(EXERCISE DATA)
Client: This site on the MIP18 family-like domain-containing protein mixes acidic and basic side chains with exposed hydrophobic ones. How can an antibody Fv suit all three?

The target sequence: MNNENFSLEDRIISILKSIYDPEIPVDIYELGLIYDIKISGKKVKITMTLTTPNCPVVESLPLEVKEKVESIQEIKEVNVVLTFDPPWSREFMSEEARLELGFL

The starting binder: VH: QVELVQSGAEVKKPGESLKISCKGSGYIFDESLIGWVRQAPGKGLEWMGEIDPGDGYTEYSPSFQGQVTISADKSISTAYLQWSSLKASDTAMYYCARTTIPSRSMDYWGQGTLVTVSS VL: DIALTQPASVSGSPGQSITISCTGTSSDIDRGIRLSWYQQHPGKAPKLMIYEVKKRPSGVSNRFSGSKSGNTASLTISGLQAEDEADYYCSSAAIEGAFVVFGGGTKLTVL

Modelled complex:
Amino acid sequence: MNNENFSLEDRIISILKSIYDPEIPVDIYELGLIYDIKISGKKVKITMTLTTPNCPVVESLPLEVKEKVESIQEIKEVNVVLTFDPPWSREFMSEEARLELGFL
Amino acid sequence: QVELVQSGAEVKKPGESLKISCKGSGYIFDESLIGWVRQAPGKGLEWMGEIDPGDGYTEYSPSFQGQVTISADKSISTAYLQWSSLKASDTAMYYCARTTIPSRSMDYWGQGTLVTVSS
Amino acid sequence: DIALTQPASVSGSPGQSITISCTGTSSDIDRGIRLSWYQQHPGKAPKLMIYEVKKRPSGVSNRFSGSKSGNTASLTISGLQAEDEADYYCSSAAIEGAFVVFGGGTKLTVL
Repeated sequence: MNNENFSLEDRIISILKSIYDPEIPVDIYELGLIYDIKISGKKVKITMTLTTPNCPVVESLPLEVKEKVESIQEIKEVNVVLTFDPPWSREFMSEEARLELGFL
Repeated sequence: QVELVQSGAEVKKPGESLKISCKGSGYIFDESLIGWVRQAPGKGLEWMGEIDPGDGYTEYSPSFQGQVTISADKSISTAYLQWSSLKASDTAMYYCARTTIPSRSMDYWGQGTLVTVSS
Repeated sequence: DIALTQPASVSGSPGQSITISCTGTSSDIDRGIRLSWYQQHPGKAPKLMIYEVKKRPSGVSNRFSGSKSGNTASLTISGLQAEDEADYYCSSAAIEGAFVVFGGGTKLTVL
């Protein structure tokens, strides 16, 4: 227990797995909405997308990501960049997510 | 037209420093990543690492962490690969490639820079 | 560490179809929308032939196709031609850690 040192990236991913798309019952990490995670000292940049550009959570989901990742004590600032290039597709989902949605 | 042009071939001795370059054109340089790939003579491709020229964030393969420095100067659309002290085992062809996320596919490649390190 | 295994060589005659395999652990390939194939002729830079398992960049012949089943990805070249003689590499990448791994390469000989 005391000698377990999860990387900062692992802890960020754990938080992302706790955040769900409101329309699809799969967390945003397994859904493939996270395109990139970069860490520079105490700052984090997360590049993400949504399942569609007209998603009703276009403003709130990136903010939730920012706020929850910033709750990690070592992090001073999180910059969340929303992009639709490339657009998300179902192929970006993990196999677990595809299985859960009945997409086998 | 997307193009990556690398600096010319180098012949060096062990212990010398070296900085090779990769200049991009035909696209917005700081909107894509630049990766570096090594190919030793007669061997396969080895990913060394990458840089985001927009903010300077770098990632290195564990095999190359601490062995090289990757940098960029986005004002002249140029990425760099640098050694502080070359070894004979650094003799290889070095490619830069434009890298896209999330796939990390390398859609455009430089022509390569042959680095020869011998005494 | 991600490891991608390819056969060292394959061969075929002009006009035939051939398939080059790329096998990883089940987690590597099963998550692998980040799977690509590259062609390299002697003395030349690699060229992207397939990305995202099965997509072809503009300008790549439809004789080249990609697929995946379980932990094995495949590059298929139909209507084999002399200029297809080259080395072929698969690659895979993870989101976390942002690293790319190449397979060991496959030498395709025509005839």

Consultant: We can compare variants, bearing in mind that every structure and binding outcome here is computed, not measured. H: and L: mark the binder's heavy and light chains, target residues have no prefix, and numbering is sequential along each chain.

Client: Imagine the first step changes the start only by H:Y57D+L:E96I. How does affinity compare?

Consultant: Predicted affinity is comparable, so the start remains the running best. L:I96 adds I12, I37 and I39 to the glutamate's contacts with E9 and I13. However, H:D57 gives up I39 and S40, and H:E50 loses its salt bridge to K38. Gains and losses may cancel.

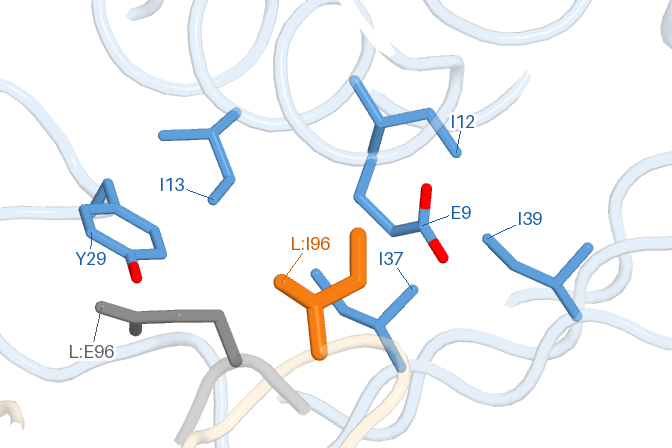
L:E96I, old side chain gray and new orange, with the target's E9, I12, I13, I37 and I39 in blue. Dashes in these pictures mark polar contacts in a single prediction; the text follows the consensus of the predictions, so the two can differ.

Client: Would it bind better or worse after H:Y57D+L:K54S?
(End EXERCISE DATA)
**GOAL OF THE EXERCISE**
The job here is to retype the data exactly, with no pictures included.

**PROBLEM SOLUTION**
Client: This site on the MIP18 family-like domain-containing protein mixes acidic and basic side chains with exposed hydrophobic ones. How can an antibody Fv suit all three?

The target sequence: MNNENFSLEDRIISILKSIYDPEIPVDIYELGLIYDIKISGKKVKITMTLTTPNCPVVESLPLEVKEKVESIQEIKEVNVVLTFDPPWSREFMSEEARLELGFL

The starting binder: VH: QVELVQSGAEVKKPGESLKISCKGSGYIFDESLIGWVRQAPGKGLEWMGEIDPGDGYTEYSPSFQGQVTISADKSISTAYLQWSSLKASDTAMYYCARTTIPSRSMDYWGQGTLVTVSS VL: DIALTQPASVSGSPGQSITISCTGTSSDIDRGIRLSWYQQHPGKAPKLMIYEVKKRPSGVSNRFSGSKSGNTASLTISGLQAEDEADYYCSSAAIEGAFVVFGGGTKLTVL

Modelled complex:
Amino acid sequence: MNNENFSLEDRIISILKSIYDPEIPVDIYELGLIYDIKISGKKVKITMTLTTPNCPVVESLPLEVKEKVESIQEIKEVNVVLTFDPPWSREFMSEEARLELGFL
Amino acid sequence: QVELVQSGAEVKKPGESLKISCKGSGYIFDESLIGWVRQAPGKGLEWMGEIDPGDGYTEYSPSFQGQVTISADKSISTAYLQWSSLKASDTAMYYCARTTIPSRSMDYWGQGTLVTVSS
Amino acid sequence: DIALTQPASVSGSPGQSITISCTGTSSDIDRGIRLSWYQQHPGKAPKLMIYEVKKRPSGVSNRFSGSKSGNTASLTISGLQAEDEADYYCSSAAIEGAFVVFGGGTKLTVL
Repeated sequence: MNNENFSLEDRIISILKSIYDPEIPVDIYELGLIYDIKISGKKVKITMTLTTPNCPVVESLPLEVKEKVESIQEIKEVNVVLTFDPPWSREFMSEEARLELGFL
Repeated sequence: QVELVQSGAEVKKPGESLKISCKGSGYIFDESLIGWVRQAPGKGLEWMGEIDPGDGYTEYSPSFQGQVTISADKSISTAYLQWSSLKASDTAMYYCARTTIPSRSMDYWGQGTLVTVSS
Repeated sequence: DIALTQPASVSGSPGQSITISCTGTSSDIDRGIRLSWYQQHPGKAPKLMIYEVKKRPSGVSNRFSGSKSGNTASLTISGLQAEDEADYYCSSAAIEGAFVVFGGGTKLTVL
């Protein structure tokens, strides 16, 4: 227990797995909405997308990501960049997510 | 037209420093990543690492962490690969490639820079 | 560490179809929308032939196709031609850690 040192990236991913798309019952990490995670000292940049550009959570989901990742004590600032290039597709989902949605 | 042009071939001795370059054109340089790939003579491709020229964030393969420095100067659309002290085992062809996320596919490649390190 | 295994060589005659395999652990390939194939002729830079398992960049012949089943990805070249003689590499990448791994390469000989 005391000698377990999860990387900062692992802890960020754990938080992302706790955040769900409101329309699809799969967390945003397994859904493939996270395109990139970069860490520079105490700052984090997360590049993400949504399942569609007209998603009703276009403003709130990136903010939730920012706020929850910033709750990690070592992090001073999180910059969340929303992009639709490339657009998300179902192929970006993990196999677990595809299985859960009945997409086998 | 997307193009990556690398600096010319180098012949060096062990212990010398070296900085090779990769200049991009035909696209917005700081909107894509630049990766570096090594190919030793007669061997396969080895990913060394990458840089985001927009903010300077770098990632290195564990095999190359601490062995090289990757940098960029986005004002002249140029990425760099640098050694502080070359070894004979650094003799290889070095490619830069434009890298896209999330796939990390390398859609455009430089022509390569042959680095020869011998005494 | 991600490891991608390819056969060292394959061969075929002009006009035939051939398939080059790329096998990883089940987690590597099963998550692998980040799977690509590259062609390299002697003395030349690699060229992207397939990305995202099965997509072809503009300008790549439809004789080249990609697929995946379980932990094995495949590059298929139909209507084999002399200029297809080259080395072929698969690659895979993870989101976390942002690293790319190449397979060991496959030498395709025509005839």

Consultant: We can compare variants, bearing in mind that every structure and binding outcome here is computed, not measured. H: and L: mark the binder's heavy and light chains, target residues have no prefix, and numbering is sequential along each chain.

Client: Imagine the first step changes the start only by H:Y57D+L:E96I. How does affinity compare?

Consultant: Predicted affinity is comparable, so the start remains the running best. L:I96 adds I12, I37 and I39 to the glutamate's contacts with E9 and I13. However, H:D57 gives up I39 and S40, and H:E50 loses its salt bridge to K38. Gains and losses may cancel.

L:E96I, old side chain gray and new orange, with the target's E9, I12, I13, I37 and I39 in blue. Dashes in these pictures mark polar contacts in a single prediction; the text follows the consensus of the predictions, so the two can differ.

Client: Would it bind better or worse after H:Y57D+L:K54S?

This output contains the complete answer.